Mixed-precision iterative refinement for low-rank Lyapunov equations
This work provides an algorithmic framework to accelerate Lyapunov solvers using low-precision hardware, benefiting applications in control theory and model reduction.
The authors develop a mixed-precision iterative refinement framework for low-rank Lyapunov equations, showing that reduced precisions (e.g., half precision) can be used efficiently for condition numbers up to 1/u_s without compromising solution quality.

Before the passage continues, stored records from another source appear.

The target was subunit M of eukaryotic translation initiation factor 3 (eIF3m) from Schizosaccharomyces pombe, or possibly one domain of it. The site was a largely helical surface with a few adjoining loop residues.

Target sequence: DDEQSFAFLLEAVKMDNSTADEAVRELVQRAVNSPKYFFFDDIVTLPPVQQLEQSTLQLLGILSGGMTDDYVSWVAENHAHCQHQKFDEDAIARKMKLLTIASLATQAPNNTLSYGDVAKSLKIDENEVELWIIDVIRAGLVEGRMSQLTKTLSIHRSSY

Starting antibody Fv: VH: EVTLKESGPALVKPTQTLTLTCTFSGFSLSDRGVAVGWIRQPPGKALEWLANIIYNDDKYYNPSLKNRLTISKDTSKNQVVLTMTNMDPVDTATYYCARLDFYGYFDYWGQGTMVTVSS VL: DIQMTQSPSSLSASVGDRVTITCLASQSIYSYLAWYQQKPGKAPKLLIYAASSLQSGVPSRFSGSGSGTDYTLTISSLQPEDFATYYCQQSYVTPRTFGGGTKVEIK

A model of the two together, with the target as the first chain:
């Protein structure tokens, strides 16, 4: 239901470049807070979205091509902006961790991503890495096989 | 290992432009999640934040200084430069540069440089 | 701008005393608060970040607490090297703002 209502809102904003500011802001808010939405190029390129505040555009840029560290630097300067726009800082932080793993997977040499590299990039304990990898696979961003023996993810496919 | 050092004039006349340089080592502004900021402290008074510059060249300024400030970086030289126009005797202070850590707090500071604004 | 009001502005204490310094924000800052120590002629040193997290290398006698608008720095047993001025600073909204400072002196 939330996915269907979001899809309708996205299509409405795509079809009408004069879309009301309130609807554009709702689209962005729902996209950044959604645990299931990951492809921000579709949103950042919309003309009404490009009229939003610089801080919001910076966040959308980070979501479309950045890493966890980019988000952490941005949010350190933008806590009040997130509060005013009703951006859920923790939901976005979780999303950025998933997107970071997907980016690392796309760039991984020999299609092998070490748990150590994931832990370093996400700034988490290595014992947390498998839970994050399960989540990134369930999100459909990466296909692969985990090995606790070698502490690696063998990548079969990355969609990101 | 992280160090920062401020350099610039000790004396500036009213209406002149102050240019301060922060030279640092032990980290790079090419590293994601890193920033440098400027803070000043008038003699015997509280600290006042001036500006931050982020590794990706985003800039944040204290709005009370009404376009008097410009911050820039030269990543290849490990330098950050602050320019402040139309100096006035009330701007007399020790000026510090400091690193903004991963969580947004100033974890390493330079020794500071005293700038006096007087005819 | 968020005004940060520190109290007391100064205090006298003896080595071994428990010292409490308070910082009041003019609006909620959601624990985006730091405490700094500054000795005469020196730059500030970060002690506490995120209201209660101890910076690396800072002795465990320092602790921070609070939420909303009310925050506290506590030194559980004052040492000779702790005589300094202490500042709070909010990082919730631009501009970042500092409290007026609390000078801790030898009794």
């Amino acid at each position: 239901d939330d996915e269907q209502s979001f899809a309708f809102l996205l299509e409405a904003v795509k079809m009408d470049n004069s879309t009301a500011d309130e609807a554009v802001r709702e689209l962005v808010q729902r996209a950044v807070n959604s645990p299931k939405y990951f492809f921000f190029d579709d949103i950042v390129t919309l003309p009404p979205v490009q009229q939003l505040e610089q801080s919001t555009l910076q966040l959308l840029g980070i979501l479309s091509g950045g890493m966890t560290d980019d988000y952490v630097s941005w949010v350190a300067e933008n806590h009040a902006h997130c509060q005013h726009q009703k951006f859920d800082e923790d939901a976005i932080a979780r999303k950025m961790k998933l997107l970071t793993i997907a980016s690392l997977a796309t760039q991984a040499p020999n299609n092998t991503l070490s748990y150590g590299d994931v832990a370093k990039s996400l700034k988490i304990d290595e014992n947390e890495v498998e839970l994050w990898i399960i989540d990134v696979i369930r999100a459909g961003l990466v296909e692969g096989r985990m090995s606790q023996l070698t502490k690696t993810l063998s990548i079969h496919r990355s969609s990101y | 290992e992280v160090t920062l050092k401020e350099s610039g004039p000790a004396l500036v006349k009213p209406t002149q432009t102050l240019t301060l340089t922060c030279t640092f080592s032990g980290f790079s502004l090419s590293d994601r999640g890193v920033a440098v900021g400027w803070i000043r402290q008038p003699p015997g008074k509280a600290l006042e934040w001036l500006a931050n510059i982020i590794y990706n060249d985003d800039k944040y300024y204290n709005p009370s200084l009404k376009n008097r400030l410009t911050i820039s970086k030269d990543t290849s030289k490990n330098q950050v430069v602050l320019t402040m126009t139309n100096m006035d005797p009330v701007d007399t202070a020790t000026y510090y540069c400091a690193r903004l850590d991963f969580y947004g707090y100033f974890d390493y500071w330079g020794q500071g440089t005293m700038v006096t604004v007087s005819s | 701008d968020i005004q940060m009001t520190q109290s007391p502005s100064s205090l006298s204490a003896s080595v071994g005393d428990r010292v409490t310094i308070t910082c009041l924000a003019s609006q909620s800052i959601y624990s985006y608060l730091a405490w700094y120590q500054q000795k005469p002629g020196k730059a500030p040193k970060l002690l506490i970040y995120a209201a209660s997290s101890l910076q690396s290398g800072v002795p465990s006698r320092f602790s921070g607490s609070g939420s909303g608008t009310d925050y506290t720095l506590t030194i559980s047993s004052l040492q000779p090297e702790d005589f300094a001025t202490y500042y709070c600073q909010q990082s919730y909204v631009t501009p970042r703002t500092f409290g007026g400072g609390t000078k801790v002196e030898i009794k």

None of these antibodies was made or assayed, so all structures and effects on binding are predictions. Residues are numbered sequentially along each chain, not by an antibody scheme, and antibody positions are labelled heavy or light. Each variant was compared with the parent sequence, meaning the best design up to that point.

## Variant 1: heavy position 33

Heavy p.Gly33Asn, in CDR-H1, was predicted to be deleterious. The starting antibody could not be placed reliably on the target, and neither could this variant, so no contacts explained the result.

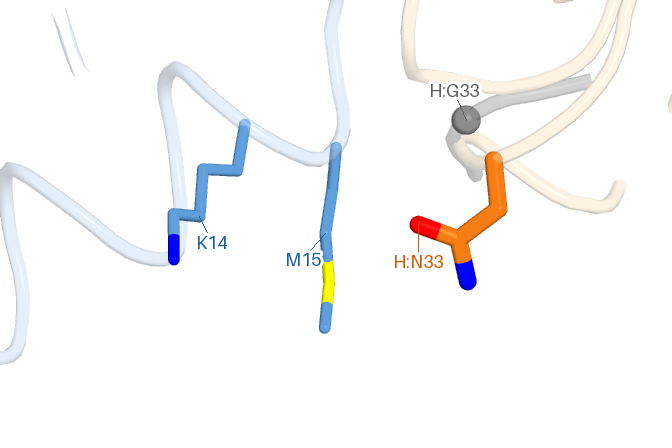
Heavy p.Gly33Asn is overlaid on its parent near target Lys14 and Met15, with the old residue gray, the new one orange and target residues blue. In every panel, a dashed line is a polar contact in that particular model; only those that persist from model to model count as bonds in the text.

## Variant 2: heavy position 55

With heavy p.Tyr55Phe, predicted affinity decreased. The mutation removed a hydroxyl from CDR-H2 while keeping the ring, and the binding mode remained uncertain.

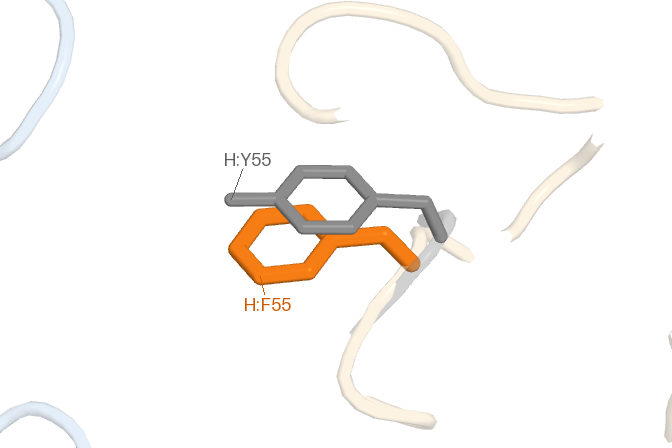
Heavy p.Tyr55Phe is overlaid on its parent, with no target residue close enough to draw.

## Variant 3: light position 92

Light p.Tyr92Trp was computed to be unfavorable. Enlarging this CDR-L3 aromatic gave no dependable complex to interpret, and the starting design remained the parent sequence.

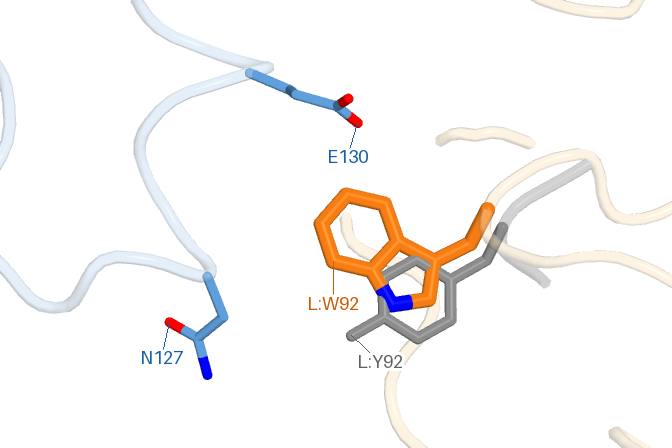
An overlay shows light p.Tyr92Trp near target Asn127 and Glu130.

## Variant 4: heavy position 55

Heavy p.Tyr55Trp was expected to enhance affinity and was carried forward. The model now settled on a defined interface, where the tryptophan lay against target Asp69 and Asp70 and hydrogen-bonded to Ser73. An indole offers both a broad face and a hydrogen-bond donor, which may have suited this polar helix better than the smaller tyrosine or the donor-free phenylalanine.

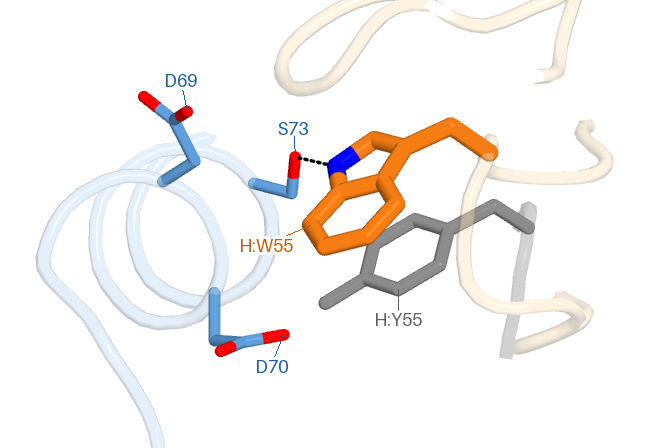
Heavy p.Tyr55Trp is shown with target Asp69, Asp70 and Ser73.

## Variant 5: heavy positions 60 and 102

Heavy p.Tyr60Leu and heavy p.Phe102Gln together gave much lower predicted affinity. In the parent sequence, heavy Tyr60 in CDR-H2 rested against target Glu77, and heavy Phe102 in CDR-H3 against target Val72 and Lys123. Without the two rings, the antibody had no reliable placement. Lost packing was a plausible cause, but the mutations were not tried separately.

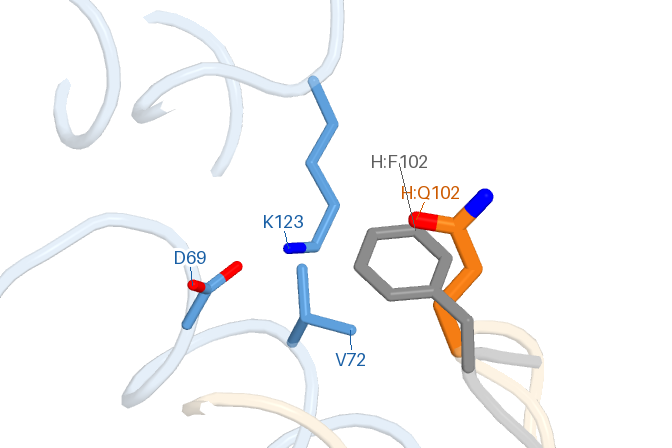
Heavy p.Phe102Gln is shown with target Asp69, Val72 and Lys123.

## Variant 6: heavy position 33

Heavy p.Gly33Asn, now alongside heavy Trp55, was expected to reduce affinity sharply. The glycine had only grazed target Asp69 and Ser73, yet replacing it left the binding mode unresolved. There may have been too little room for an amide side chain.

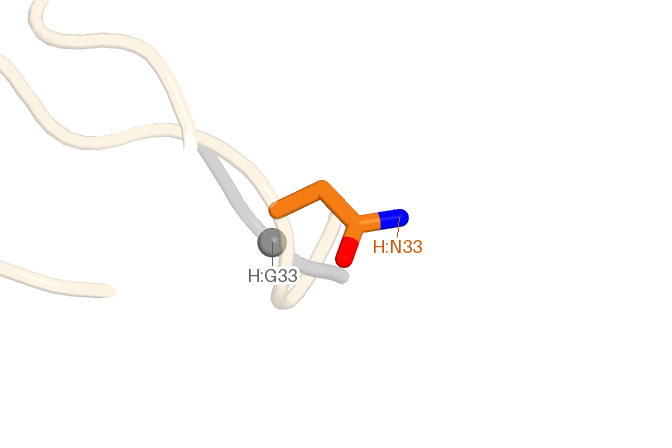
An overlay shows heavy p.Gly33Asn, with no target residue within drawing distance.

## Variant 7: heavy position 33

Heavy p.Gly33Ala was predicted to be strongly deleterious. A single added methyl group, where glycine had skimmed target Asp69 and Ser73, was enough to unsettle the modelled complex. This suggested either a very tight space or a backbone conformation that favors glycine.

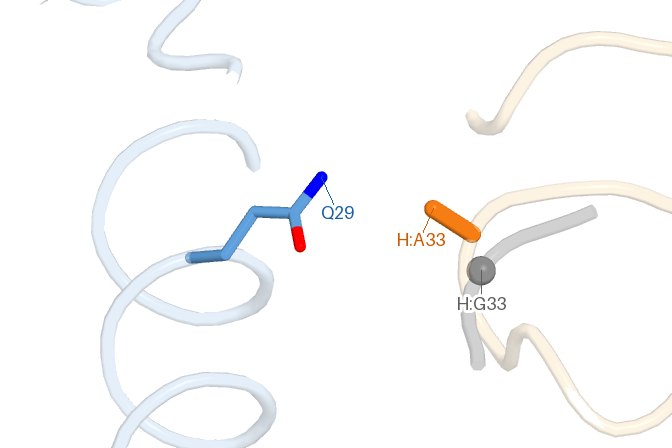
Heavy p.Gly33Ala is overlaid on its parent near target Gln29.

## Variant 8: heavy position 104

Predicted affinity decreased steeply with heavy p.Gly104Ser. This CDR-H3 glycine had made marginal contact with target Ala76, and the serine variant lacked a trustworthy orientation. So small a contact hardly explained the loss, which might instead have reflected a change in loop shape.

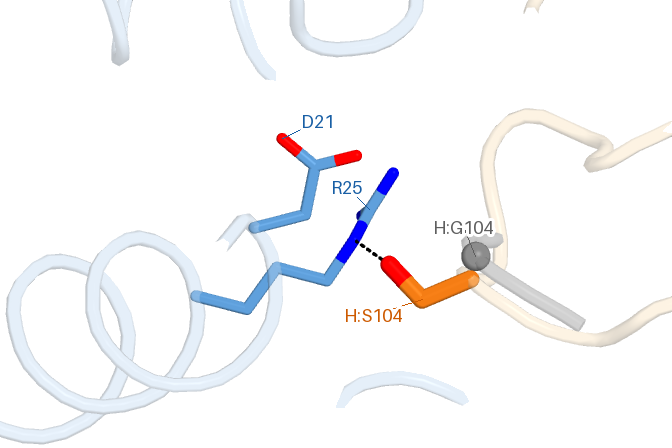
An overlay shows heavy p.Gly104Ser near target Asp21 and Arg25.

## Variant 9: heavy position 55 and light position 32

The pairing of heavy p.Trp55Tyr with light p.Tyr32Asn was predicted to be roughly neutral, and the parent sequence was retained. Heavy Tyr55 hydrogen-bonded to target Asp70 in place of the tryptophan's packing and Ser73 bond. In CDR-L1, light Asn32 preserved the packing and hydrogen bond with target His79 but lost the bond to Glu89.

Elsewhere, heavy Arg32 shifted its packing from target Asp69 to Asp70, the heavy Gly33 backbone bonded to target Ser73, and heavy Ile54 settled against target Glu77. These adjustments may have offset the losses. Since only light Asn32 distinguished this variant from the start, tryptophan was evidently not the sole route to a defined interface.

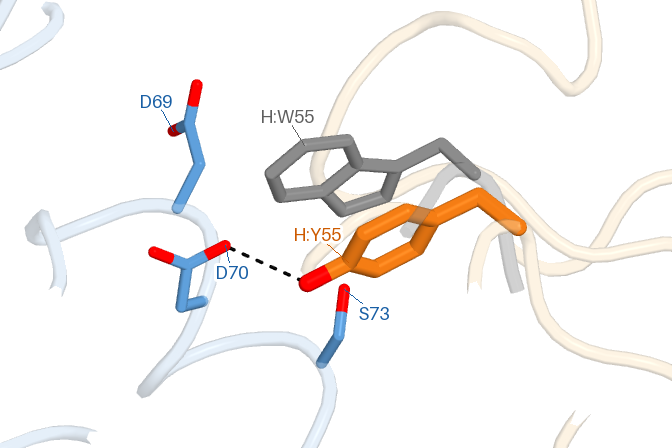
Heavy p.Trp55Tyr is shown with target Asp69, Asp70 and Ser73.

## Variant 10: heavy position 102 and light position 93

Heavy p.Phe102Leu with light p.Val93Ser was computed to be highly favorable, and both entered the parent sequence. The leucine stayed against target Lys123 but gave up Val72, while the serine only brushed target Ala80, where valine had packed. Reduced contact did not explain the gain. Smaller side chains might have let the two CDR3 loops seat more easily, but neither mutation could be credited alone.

We develop a mixed-precision iterative refinement framework for solving low-rank Lyapunov matrix equations $AX + XA^T + W =0$, where $W=LL^T$ or $W=LSL^T$. Via rounding error analysis of the algorithms we derive sufficient conditions for the attainable normwise residuals in different precision settings and show how the algorithmic parameters should be chosen. These conditions are independent of the choice of inner solver, provided that the prescribed residual accuracy is attained in the inner solves. Using the sign-function Newton iteration as the solver, we demonstrate that reduced precisions, such as half precision with unit roundoff $u_s$, can be used efficiently for Lyapunov equations with condition numbers of order $1/u_s$ without compromising the attainable solution quality. This provides an algorithmic framework towards exploiting native low-precision hardware to accelerate Lyapunov solvers without sacrificing accuracy.